Sample submission via Australia Post
You can also send your samples via Australian Post or courier to:
Garvan Molecular Genetics
Garvan Institute of Medical Research
384 Victoria Street
Darlinghurst NSW 2010
Please email a Mouse Genotyping Sample Submission form to us with the billing information and an email address to which the results should be forwarded.

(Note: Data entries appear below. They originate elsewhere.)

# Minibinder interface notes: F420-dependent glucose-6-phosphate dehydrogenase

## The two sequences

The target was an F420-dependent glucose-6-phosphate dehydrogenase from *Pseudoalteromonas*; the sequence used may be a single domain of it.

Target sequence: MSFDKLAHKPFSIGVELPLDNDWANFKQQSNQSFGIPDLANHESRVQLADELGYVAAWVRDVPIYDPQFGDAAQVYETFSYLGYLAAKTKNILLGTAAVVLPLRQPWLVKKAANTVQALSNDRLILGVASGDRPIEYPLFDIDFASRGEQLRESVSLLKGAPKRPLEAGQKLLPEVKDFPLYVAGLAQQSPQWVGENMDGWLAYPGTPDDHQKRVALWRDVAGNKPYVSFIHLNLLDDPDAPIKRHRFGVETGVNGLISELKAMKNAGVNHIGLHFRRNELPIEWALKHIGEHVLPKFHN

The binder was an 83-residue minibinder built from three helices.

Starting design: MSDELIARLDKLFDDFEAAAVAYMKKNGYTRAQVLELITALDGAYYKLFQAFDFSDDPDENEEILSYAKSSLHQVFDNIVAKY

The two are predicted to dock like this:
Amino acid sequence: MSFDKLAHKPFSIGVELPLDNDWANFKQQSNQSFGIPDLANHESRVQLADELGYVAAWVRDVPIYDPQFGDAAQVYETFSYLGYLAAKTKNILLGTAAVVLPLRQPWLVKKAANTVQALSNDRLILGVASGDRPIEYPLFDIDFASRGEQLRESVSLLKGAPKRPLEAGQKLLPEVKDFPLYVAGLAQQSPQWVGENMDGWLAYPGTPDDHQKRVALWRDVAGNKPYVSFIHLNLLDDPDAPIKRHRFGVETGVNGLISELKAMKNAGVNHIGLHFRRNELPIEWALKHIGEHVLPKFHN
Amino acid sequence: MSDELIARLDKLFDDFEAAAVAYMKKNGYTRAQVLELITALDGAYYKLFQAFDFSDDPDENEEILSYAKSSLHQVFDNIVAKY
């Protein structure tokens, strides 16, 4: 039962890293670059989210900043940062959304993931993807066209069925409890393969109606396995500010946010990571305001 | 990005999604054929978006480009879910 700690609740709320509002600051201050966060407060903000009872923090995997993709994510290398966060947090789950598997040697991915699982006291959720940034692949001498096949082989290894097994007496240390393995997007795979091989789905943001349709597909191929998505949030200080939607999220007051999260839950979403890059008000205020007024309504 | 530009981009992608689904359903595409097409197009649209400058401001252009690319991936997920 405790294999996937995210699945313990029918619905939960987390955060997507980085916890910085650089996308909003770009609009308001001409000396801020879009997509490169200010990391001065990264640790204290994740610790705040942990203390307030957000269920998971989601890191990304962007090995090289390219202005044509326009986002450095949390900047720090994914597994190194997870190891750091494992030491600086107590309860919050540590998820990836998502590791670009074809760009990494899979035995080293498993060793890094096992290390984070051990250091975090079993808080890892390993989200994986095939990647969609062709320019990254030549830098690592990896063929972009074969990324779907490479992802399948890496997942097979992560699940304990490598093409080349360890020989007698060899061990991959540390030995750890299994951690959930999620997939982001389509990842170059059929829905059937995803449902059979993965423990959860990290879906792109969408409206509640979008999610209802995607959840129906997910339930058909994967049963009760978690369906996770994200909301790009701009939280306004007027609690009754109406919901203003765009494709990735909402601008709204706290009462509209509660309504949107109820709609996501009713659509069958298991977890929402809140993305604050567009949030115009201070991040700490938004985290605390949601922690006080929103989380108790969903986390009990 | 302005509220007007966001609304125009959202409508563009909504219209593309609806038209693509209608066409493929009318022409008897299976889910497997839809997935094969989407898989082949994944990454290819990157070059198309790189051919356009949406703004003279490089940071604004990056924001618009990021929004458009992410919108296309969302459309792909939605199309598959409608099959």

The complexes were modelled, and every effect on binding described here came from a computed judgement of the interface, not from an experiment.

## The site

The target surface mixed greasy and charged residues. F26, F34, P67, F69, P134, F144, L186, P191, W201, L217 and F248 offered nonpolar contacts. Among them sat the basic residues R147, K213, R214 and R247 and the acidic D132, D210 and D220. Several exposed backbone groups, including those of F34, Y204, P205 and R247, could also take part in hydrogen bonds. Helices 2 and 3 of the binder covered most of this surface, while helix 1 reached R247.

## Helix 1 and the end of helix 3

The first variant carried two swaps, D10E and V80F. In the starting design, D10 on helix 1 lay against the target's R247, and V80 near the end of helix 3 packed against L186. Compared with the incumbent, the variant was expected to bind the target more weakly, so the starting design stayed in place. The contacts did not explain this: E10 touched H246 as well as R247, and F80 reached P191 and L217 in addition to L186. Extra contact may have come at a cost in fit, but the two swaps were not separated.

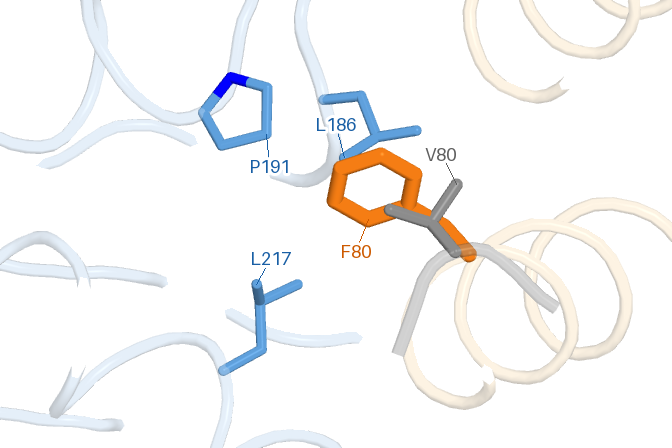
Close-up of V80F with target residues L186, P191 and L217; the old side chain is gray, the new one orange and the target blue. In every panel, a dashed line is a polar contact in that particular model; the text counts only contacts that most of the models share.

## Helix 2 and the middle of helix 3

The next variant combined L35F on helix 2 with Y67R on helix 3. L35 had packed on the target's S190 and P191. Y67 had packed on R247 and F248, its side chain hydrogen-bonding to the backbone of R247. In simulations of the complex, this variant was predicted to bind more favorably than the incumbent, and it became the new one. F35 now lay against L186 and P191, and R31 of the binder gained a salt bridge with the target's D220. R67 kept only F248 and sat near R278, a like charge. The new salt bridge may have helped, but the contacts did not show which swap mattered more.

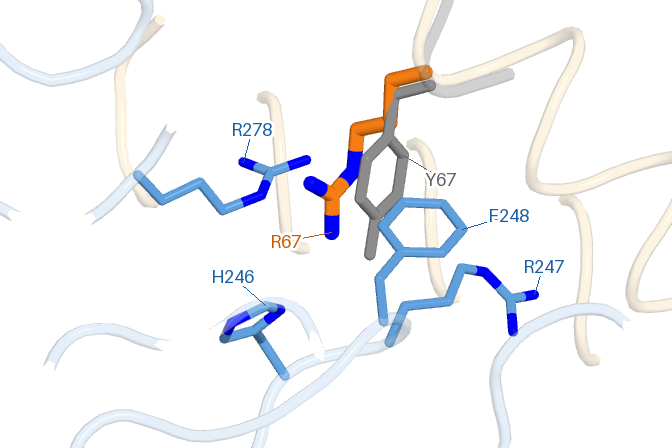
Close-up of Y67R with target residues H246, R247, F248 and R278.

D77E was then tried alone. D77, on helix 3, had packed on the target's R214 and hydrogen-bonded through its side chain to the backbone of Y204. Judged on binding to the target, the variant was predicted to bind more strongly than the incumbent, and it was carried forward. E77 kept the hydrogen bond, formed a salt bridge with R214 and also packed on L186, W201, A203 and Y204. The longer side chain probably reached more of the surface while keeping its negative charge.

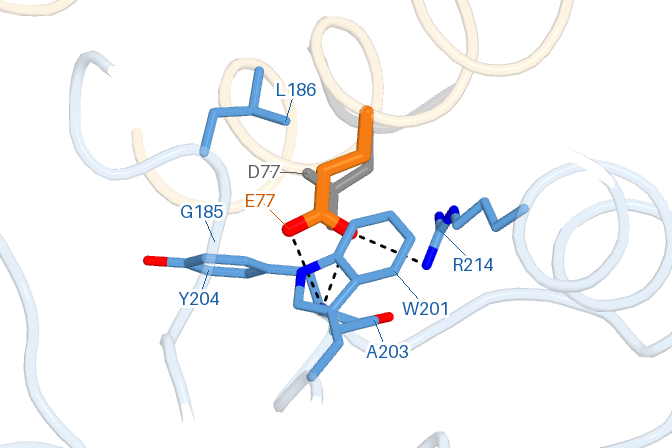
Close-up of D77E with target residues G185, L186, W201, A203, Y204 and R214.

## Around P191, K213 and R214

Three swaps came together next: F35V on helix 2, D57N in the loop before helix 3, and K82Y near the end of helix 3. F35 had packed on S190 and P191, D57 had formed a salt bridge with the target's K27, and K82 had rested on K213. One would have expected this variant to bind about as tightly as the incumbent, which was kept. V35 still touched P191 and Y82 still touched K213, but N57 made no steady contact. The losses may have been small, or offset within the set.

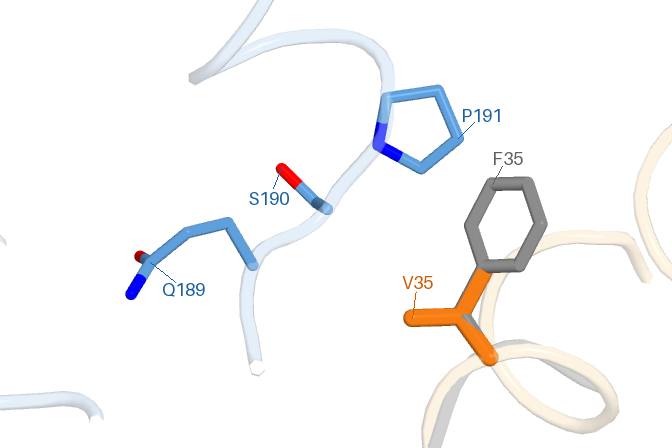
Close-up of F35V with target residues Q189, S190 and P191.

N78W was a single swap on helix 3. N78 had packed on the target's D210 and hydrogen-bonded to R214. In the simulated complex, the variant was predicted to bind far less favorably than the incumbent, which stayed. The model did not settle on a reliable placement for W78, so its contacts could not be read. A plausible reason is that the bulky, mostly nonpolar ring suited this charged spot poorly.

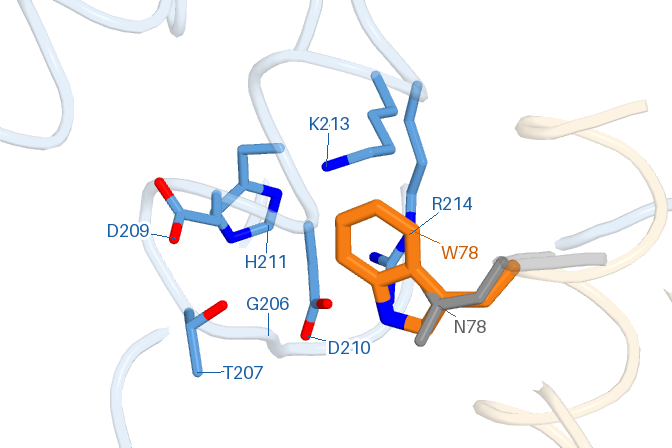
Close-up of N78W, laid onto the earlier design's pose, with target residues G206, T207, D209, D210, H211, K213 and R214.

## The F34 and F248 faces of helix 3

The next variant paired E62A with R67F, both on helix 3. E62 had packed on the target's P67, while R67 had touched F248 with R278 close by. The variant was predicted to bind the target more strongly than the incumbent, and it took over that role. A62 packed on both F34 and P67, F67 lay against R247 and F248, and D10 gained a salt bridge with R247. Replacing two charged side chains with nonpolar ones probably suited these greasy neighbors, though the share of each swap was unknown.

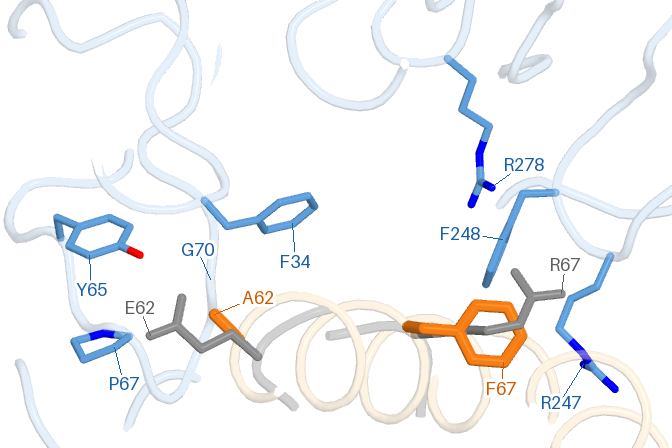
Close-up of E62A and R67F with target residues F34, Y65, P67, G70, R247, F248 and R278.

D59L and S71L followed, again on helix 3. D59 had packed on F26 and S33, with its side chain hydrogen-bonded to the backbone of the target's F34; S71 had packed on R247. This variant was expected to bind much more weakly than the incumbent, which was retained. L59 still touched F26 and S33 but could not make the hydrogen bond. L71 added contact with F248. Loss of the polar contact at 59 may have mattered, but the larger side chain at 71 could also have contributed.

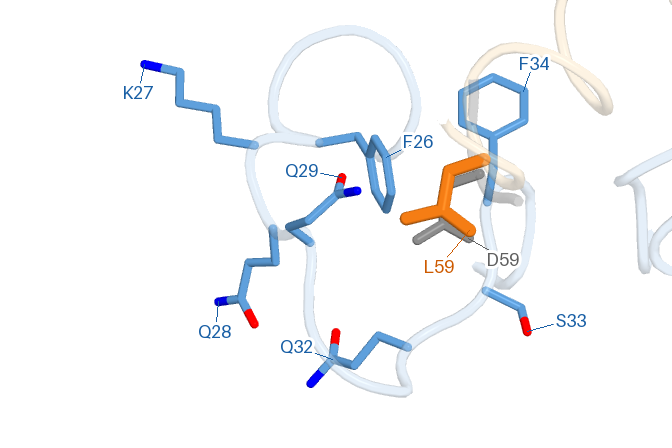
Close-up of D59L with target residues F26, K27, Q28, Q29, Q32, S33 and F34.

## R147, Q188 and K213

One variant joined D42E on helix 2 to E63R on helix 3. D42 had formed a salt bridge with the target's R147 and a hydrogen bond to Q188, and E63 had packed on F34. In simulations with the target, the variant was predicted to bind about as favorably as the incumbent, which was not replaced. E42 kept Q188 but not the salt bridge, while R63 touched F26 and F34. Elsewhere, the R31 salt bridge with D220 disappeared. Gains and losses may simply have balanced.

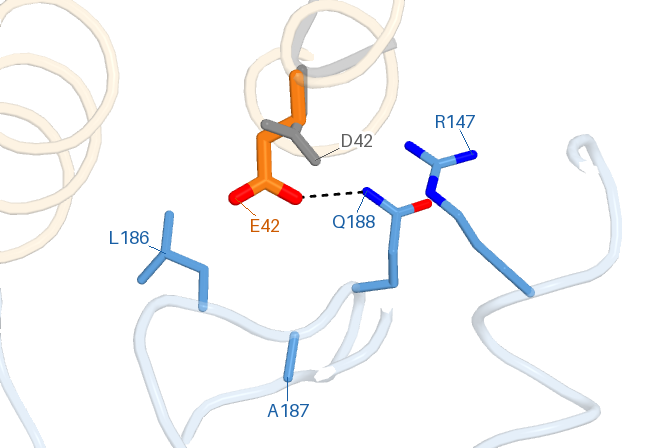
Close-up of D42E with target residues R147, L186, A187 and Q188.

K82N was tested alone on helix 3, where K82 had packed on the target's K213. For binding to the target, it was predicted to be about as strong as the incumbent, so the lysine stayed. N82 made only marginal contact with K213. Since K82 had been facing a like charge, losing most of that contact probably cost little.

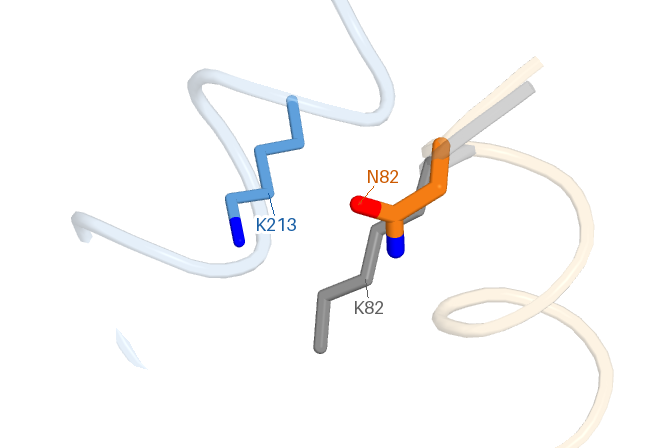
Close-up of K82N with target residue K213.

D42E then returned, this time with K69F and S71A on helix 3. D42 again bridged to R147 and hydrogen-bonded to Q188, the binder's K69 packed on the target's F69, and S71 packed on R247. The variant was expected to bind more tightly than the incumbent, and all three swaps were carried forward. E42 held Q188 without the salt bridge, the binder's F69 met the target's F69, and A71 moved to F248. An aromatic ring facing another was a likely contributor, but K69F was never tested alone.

How we genotype your sample
We perform a touchdown realtime PCR in a 384 well plate scale. Samples are processed via liquid handlers and analysed on our LightCycler 480 with a Sito9-based melt curve analysis. The control melt curve peaks are compared to the sample peaks. We run positive and negative controls for each test and only release results when all controls have been validated.
Getting your results
The results of the genotyping will be sent to you via email. We usually complete the genotyping within 72 hours after receipt of sample. In the event of dropouts, we will repeat them once. If the genotype can still not be determined, we will inform you about the problem. In exceptional cases, the genotyping might be delayed by a day if instruments are out of order or staff is sick.
You can also label your samples as urgent and we will make a special effort to process them ASAP. Samples can be analysed with highest priority within 30 hours after receipt of sample, for an additional service fee.